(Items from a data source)
**********
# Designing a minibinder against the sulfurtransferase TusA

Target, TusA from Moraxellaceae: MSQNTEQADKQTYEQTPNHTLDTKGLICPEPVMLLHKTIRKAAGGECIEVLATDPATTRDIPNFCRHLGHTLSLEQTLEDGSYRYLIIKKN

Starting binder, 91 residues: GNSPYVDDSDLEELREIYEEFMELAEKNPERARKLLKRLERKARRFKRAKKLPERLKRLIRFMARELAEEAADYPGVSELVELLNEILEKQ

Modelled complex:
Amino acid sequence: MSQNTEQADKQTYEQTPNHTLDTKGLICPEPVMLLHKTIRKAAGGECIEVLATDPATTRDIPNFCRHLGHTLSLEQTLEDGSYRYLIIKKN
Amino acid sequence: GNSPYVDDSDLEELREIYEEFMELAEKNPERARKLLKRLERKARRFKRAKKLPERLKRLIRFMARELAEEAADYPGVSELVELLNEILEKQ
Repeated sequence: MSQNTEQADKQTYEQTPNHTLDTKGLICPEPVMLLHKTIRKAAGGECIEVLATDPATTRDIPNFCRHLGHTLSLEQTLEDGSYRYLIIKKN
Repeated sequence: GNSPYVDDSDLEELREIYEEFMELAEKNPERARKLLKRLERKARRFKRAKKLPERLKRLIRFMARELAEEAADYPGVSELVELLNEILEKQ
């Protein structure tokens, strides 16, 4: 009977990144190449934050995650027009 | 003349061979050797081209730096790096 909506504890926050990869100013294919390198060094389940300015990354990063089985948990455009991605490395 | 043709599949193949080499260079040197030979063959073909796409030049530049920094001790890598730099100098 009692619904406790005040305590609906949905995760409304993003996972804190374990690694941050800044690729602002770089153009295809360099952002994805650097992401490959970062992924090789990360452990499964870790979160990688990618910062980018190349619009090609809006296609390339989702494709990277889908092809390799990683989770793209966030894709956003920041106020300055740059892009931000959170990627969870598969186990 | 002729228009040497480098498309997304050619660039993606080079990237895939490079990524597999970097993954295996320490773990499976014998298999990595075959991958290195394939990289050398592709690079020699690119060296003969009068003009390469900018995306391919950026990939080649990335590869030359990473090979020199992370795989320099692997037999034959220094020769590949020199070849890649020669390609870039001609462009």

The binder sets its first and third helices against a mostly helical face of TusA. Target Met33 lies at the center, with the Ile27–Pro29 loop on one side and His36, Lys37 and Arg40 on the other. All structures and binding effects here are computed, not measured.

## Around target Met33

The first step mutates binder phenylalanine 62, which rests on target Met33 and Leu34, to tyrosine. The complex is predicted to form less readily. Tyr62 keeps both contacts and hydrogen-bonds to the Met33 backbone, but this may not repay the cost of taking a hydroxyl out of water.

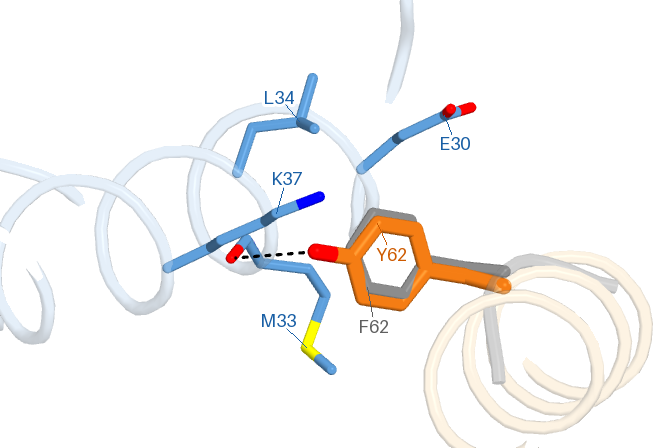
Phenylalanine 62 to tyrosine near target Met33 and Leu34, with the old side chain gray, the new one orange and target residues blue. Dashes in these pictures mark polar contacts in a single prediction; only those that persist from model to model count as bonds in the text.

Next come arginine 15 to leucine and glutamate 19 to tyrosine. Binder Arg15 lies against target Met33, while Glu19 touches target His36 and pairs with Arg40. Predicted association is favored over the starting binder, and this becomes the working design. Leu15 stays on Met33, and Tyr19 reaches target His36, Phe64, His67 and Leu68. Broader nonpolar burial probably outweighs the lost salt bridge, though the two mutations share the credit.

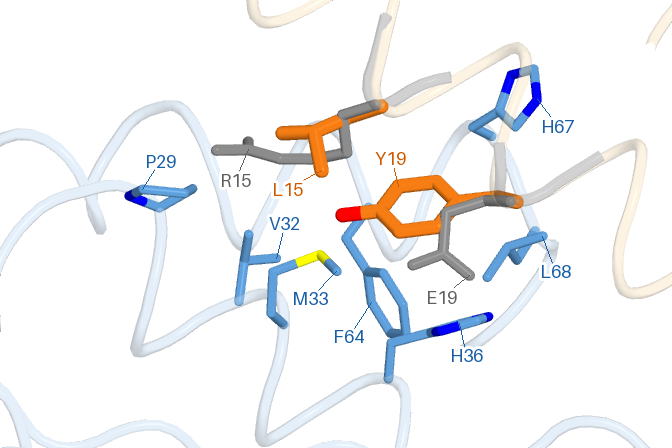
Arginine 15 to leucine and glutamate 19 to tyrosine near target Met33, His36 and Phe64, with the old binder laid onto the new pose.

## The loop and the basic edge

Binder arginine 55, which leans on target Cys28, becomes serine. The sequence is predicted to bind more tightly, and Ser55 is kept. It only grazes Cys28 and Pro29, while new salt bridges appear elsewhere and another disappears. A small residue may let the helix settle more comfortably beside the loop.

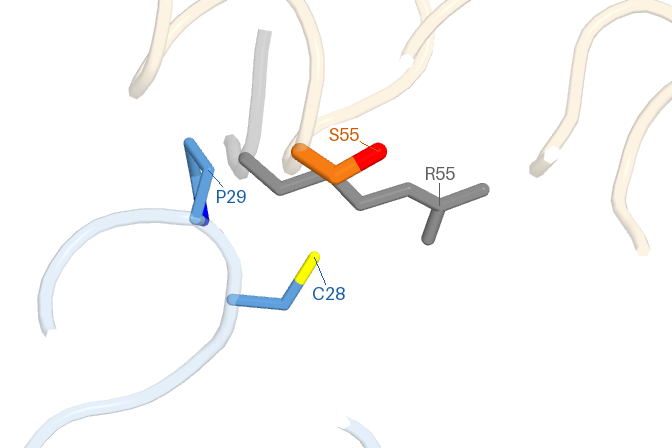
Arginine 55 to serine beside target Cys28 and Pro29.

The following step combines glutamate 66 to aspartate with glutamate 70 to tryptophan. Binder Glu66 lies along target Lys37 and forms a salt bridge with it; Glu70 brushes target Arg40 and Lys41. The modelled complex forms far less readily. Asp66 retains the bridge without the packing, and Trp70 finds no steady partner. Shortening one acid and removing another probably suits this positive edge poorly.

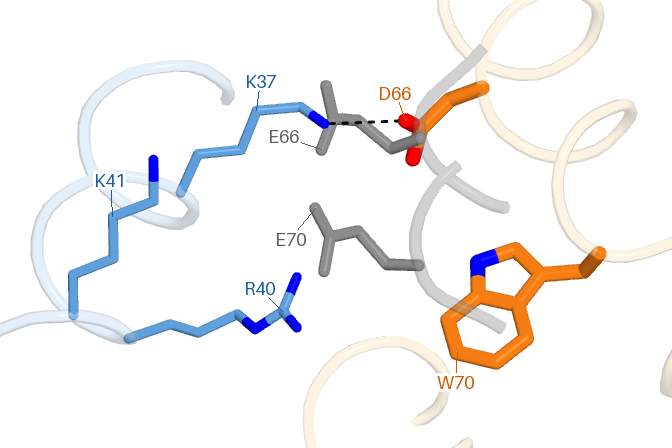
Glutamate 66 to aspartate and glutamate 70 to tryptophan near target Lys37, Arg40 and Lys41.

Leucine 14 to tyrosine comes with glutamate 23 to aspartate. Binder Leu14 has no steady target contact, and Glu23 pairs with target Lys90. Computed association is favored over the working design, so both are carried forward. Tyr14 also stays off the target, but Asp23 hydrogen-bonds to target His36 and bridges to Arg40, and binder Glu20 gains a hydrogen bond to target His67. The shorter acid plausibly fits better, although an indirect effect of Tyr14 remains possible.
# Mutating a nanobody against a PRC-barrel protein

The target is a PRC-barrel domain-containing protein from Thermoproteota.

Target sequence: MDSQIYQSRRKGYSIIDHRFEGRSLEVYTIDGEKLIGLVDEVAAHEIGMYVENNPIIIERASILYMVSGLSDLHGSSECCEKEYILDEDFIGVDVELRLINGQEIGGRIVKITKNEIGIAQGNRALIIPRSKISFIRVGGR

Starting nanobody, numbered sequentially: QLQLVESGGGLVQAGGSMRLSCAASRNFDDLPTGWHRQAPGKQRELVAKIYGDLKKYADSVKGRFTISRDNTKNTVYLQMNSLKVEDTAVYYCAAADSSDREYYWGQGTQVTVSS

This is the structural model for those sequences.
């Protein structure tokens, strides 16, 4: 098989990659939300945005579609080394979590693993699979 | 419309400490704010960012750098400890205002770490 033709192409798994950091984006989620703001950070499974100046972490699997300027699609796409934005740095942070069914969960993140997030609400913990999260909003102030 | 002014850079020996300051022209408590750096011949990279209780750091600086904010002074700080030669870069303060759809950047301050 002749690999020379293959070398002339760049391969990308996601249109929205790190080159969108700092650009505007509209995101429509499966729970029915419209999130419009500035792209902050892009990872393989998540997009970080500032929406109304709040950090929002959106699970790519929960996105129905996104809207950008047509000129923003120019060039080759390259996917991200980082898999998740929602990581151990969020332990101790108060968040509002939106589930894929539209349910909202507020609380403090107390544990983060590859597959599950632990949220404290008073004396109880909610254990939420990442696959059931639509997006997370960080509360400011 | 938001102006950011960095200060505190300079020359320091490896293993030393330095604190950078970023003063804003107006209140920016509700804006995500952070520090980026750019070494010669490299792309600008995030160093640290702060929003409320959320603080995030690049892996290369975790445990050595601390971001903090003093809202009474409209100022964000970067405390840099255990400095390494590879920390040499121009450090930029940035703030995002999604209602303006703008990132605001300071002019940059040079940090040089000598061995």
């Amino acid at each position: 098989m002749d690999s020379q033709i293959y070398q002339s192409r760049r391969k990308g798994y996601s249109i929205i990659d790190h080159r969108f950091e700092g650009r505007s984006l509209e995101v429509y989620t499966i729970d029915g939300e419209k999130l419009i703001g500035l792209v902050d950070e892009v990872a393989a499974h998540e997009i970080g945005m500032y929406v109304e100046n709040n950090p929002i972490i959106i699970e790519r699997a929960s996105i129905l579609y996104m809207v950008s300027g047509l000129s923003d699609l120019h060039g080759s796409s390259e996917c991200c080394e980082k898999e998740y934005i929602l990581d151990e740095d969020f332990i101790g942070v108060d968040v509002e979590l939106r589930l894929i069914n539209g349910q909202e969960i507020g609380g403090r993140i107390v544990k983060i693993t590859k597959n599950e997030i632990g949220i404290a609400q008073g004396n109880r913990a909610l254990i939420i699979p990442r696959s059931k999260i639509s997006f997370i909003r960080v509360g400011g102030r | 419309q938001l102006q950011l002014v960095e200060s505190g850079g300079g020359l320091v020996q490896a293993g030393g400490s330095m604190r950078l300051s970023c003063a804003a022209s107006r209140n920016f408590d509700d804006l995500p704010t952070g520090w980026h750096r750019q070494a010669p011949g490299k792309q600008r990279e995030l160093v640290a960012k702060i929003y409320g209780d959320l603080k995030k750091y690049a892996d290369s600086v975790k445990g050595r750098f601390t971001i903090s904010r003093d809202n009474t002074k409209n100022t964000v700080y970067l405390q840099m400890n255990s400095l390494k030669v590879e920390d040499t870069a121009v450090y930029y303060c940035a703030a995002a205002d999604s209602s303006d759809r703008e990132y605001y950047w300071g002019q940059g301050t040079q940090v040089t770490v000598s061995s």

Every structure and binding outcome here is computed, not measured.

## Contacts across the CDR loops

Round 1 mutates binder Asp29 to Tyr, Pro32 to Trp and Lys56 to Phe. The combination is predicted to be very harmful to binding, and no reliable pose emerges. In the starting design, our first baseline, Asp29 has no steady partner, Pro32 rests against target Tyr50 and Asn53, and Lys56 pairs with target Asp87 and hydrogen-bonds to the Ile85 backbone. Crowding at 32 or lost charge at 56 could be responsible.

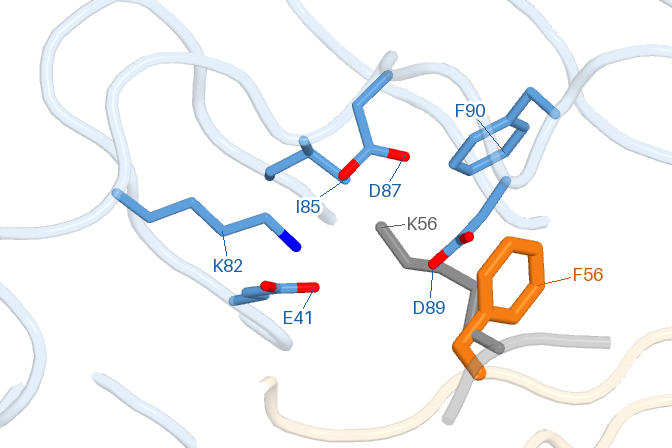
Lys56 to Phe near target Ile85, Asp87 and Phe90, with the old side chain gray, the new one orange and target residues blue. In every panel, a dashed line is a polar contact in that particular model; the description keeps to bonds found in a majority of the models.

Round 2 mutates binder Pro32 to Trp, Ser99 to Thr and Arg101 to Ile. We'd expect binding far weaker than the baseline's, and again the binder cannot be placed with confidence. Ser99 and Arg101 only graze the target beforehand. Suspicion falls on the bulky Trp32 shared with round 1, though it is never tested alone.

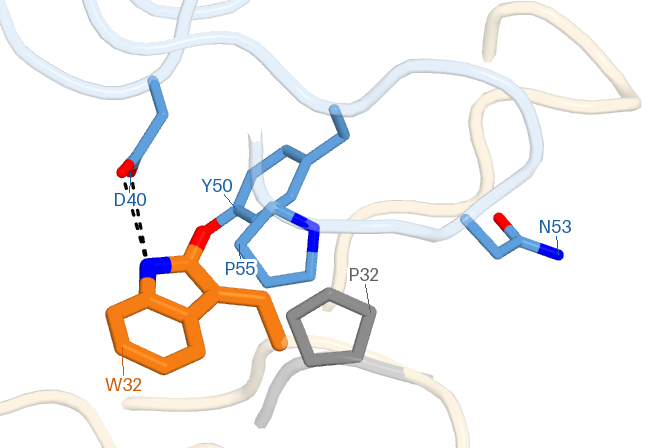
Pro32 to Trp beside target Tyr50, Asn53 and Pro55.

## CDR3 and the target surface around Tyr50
**********
[WORK ORDER]: Where a line of the records includes "Repeated", copy it.

[EXERCISE RESPONSE]:
Repeated sequence: MSQNTEQADKQTYEQTPNHTLDTKGLICPEPVMLLHKTIRKAAGGECIEVLATDPATTRDIPNFCRHLGHTLSLEQTLEDGSYRYLIIKKN
Repeated sequence: GNSPYVDDSDLEELREIYEEFMELAEKNPERARKLLKRLERKARRFKRAKKLPERLKRLIRFMARELAEEAADYPGVSELVELLNEILEKQ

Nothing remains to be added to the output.